Today's prompt for REVERB14 is:
What nourishes your soul? How would you like to incorporate more of this into your life in 2015?
"Desperately seeking partners in crime." |
In my head, the idea of something that "nourishes the soul" leans me towards thinking of something done in solitude...by yourself...with no one knowing what you're doing and no one there to interrupt said doings...but that is NOT what immediately popped into my mind today.
Nope, my weird brain went full steam to the opposite of that and refused to come back.
What really got my butter churning today was the idea of simply hanging out with friends who get me...people with whom I am comfortable enough to be my normal crazy self and who feel the same way about me...nobody asking anybody to be anything other than what they are.

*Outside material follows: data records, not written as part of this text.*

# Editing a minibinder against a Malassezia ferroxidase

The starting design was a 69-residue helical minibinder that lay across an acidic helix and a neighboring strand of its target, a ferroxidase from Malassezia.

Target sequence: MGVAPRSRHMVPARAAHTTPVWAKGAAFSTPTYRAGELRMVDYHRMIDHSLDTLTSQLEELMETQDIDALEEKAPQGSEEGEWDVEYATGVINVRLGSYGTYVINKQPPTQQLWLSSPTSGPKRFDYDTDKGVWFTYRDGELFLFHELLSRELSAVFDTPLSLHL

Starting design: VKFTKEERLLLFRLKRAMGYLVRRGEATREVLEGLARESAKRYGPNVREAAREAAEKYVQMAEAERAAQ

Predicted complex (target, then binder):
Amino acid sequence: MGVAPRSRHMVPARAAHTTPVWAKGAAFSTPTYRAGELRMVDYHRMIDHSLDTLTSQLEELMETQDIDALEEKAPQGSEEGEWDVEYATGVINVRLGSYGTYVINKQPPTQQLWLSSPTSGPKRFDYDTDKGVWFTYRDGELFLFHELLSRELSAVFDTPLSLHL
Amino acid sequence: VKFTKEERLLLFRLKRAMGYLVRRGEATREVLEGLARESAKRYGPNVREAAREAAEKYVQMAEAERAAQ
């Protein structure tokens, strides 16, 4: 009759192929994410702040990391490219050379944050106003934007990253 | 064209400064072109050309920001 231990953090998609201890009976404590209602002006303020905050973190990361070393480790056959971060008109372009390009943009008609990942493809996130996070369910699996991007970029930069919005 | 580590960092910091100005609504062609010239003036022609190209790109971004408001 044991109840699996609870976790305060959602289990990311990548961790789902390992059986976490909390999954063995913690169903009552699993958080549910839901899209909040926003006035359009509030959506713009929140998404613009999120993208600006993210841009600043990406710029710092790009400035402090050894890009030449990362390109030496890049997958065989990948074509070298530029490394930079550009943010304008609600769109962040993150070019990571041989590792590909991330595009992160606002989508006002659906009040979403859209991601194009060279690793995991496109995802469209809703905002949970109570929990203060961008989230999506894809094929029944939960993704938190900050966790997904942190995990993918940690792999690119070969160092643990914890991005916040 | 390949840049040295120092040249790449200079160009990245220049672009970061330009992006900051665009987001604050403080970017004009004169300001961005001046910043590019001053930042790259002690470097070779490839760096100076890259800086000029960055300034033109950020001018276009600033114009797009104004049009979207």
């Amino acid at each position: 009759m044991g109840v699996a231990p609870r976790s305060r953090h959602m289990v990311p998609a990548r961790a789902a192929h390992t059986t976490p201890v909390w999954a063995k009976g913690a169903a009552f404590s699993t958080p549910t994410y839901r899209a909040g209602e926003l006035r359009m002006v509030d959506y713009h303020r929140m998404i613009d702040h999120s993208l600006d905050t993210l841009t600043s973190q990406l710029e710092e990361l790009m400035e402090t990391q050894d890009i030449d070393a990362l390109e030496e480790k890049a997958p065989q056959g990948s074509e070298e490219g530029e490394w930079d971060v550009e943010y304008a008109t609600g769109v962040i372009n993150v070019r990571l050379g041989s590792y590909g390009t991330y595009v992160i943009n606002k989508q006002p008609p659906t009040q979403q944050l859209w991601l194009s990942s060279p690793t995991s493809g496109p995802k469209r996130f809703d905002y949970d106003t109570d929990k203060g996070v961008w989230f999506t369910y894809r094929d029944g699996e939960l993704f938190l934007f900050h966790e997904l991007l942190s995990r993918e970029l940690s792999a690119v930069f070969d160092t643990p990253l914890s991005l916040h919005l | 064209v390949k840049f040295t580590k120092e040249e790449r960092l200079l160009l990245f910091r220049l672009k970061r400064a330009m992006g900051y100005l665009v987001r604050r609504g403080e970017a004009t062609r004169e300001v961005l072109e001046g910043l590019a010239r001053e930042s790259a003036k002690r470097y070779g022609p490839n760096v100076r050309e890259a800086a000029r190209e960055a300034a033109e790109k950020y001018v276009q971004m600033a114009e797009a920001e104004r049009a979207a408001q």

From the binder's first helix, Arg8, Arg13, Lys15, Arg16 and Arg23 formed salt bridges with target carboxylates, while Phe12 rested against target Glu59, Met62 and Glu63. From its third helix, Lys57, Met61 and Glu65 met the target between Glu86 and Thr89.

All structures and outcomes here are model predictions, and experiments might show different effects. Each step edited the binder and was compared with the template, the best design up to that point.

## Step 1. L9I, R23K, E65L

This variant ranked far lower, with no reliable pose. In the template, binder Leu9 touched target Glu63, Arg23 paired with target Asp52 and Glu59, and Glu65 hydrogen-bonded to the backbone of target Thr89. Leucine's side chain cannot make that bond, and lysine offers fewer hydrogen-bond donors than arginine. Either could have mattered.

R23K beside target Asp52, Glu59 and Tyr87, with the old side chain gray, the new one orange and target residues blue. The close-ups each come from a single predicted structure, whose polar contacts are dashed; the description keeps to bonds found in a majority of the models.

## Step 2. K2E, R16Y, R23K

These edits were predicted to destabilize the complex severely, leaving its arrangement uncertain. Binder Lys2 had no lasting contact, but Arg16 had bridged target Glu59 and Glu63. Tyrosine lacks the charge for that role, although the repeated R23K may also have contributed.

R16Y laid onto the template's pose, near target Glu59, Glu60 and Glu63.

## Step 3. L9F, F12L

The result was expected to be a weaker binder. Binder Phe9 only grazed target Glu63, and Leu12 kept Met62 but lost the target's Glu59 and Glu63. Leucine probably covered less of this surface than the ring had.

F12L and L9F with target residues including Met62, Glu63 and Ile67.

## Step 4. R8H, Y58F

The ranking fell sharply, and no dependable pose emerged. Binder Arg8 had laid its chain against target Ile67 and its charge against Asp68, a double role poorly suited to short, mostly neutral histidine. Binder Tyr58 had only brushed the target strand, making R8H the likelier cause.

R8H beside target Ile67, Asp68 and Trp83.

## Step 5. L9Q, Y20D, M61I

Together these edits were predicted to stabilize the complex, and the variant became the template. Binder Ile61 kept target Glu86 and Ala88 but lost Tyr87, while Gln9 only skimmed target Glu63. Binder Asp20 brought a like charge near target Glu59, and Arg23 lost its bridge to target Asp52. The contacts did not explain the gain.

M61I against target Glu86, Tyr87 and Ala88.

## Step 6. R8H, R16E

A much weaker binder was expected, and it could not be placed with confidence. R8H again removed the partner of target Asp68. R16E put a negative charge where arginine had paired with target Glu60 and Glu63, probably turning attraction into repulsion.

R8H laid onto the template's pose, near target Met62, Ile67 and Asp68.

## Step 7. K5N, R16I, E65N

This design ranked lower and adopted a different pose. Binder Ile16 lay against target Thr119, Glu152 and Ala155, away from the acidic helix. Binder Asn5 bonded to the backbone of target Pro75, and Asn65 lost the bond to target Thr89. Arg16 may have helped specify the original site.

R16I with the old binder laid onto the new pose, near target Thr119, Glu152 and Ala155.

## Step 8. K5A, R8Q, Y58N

Don't get me wrong, I tend to be a fantastic hermit 99% of the time. I need time away from people because it can get to be too much and I need to recharge or else I get...I don't know...psychotic might be the best way to describe it.
But there's a part of me...a really huge part...that wants to be...whatever the opposite of a hermit is...
I've always been ok with solitude, with being lonely...it never really bothered me that much. But there is a huge difference between being lonely when you're actually alone and being lonely with someone in the same room.
I've always been ok with solitude, with being lonely...it never really bothered me that much. But there is a huge difference between being lonely when you're actually alone and being lonely with someone in the same room.
I've allowed my circumstances over the past several years to overrule my need for social interaction. Avoiding it saved me from arguments and headaches and wasted breath and I've allowed myself to be "content" to just come home every day and sit in relative silence and an uneasy form solitude and say that was enough.
It is not enough.
All I want is to go out and talk and laugh and be silly and have interesting and/or ridiculous conversations.
It's been shoved into my head that I want too much...that I'm asking something out of the way and unreasonable. I quit even mentioning it, because it only causes trouble and nothing ever ends up happening anyhow...sadly, a lot of things seem to that way...and I have no patience for wasting my breath.
Over the course of this past year especially, I've realized that I don't actually need anyone's permission to do anything.
I've gotten to the point where, once or twice, I've just gone and had my (completely innocent, just so we're all on the same page) fun and then skirted around the truth of where I was. But I really don't like the secrecy of it. I hate feeling like I have to sneak around as though I were doing something wrong, when all I want is to have a friend...god forbid that happen!
I've neglected my need for companionship and conversation and variety for so long. It's especially disappointing because the opportunity for these things is all around me. It's like being in a banquet hall full of all kinds of delicious foods and having someone force you to sit there and eat stale crackers every day. Sure, you can survive, you're not starving to death, but are you really getting everything you need to be healthy and strong?
In the coming year, I'm going to quit letting those stale crackers be forced down my throat! I'm going to do whatever it takes to not let my soul wither away from starvation. I will let myself get full on the variety of life that is all around me, and I won't let myself feel guilty or ashamed for stepping up and claiming the things that I need to enjoy life to the full.
I've neglected my need for companionship and conversation and variety for so long. It's especially disappointing because the opportunity for these things is all around me. It's like being in a banquet hall full of all kinds of delicious foods and having someone force you to sit there and eat stale crackers every day. Sure, you can survive, you're not starving to death, but are you really getting everything you need to be healthy and strong?
In the coming year, I'm going to quit letting those stale crackers be forced down my throat! I'm going to do whatever it takes to not let my soul wither away from starvation. I will let myself get full on the variety of life that is all around me, and I won't let myself feel guilty or ashamed for stepping up and claiming the things that I need to enjoy life to the full.
I hear you Sweet Red Clover!! As I've been journaling along with Reverb14, and August Moon a few months ago, I've come to find that I too need a circle of kindred creative spirits who are not afraid to be themselves, who honor their creativity by MAKING TIME FOR IT, who might be working toward carving out a creative career and who are looking for kindreds to make a community with. I am discovering that these kindreds are being found online through Facebook and even through August Moon and Reverb14! Though I am hoping to find some new friends in my offline world that are closer to home, these new connections might have to start online and I've found the connections I've made so far to be quite nourishing and supportive =) I'm gently suggesting that you might want to investigate it for yourself and I would be happy to extend a hand of friendship if you are interested and willing! =)
ReplyDeleteI'm totally celebrating your full realization this year that you don't need anyone's permission. Hold on to that one tightly. I love the energy and momentum you're building to create a life more to your liking in 2015. Keep moving in that direction and leave those stale crackers behind you in the dust. :-)
ReplyDeleteI'm feeling I'm in the same space. I'm wandering back out into he world again. There's no need for fear or shame in doing what we want to do. No we do not need permission from others. Let go and do it, girl!